**Work task:** Which lines in the data below contain the word "minibinder"? Copy each of them.

**Material supplied:**

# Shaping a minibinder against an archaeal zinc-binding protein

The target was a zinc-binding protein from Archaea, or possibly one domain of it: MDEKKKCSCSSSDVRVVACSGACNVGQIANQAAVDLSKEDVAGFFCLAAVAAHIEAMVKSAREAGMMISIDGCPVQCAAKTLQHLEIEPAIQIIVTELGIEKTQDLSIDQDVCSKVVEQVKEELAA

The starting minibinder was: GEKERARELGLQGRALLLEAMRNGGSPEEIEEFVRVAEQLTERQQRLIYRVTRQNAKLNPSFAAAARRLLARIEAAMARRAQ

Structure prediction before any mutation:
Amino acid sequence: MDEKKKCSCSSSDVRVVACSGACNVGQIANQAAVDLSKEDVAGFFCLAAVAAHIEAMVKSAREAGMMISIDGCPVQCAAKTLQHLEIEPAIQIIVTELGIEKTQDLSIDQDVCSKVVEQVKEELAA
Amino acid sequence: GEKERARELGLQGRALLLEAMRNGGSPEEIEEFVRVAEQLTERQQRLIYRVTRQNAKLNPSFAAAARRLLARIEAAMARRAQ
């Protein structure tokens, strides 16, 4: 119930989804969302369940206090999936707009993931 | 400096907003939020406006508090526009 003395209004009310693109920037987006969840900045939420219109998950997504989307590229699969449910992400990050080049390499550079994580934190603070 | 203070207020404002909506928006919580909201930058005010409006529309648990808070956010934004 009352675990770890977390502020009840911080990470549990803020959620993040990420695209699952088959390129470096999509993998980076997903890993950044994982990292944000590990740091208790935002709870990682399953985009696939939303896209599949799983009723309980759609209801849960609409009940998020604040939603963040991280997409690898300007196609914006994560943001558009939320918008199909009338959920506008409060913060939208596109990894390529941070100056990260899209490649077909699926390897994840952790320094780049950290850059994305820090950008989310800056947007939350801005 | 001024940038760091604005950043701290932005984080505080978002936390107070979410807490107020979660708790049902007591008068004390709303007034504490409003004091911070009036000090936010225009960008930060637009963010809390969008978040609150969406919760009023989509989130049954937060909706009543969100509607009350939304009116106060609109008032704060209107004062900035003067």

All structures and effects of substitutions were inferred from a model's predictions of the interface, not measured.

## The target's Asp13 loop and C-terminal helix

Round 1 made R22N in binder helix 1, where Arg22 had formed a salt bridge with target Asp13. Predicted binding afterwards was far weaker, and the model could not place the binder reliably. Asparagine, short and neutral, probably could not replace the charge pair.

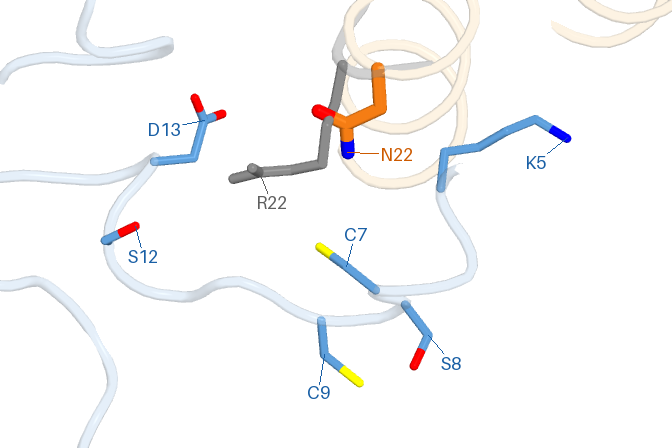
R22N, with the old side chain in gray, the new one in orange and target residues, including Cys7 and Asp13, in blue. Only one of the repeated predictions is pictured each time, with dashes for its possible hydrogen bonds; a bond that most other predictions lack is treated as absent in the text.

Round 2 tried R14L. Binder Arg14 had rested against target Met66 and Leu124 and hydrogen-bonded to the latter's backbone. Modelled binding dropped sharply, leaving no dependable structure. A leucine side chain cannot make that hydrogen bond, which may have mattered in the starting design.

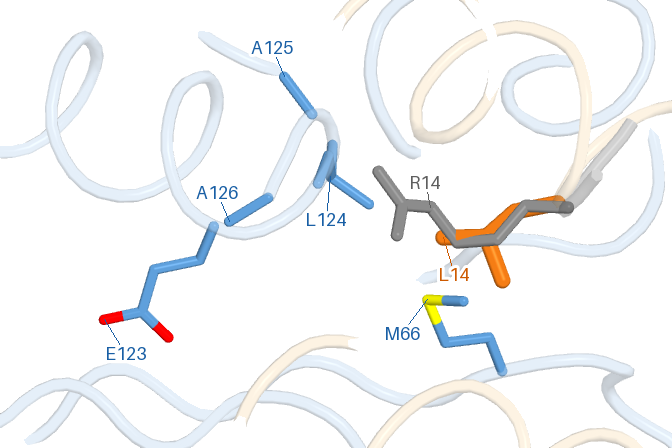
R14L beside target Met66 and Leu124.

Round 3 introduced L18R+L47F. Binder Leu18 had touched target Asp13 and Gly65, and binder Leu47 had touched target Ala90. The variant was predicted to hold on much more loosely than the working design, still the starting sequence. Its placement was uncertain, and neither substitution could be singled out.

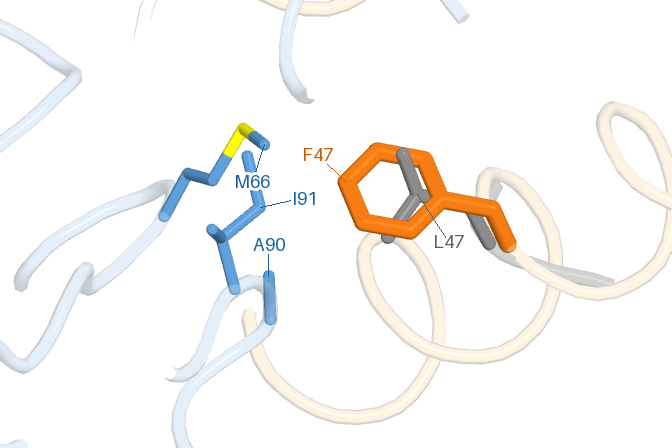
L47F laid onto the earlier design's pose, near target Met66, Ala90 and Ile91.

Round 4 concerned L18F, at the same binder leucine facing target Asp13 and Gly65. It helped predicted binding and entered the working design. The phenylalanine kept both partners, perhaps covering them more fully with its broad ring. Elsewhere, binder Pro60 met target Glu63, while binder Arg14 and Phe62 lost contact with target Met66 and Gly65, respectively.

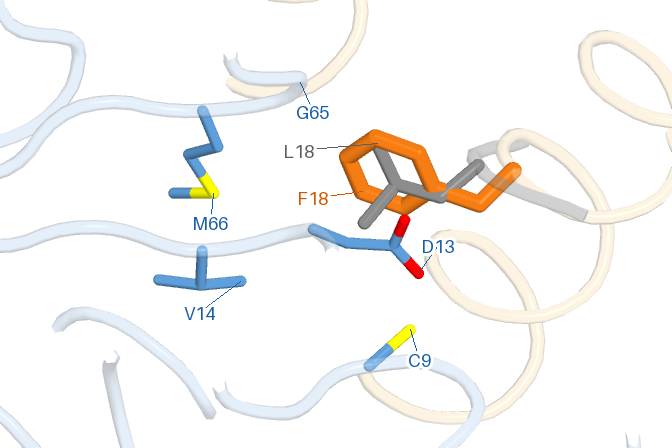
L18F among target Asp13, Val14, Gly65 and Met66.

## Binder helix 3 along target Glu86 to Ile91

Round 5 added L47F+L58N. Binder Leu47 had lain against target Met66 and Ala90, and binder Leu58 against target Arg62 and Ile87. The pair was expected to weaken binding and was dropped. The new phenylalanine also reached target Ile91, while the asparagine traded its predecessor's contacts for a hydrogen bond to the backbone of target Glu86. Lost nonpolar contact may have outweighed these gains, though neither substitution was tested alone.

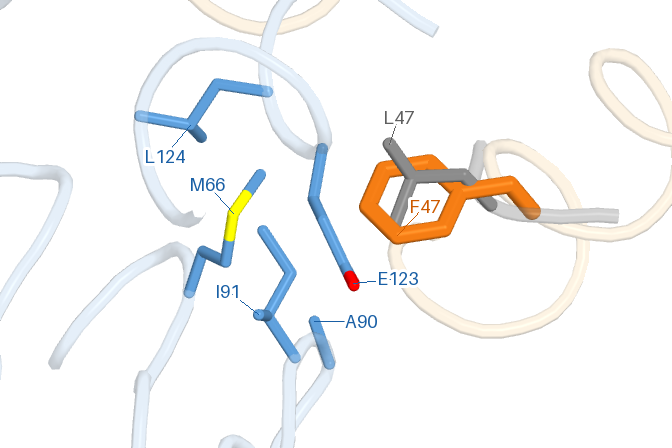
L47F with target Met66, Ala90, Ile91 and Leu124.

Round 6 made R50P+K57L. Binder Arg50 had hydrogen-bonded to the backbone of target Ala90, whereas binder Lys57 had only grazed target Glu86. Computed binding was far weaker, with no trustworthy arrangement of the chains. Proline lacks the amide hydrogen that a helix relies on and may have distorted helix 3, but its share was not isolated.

**Output for this task:**
# Shaping a minibinder against an archaeal zinc-binding protein
The starting minibinder was: GEKERARELGLQGRALLLEAMRNGGSPEEIEEFVRVAEQLTERQQRLIYRVTRQNAKLNPSFAAAARRLLARIEAAMARRAQ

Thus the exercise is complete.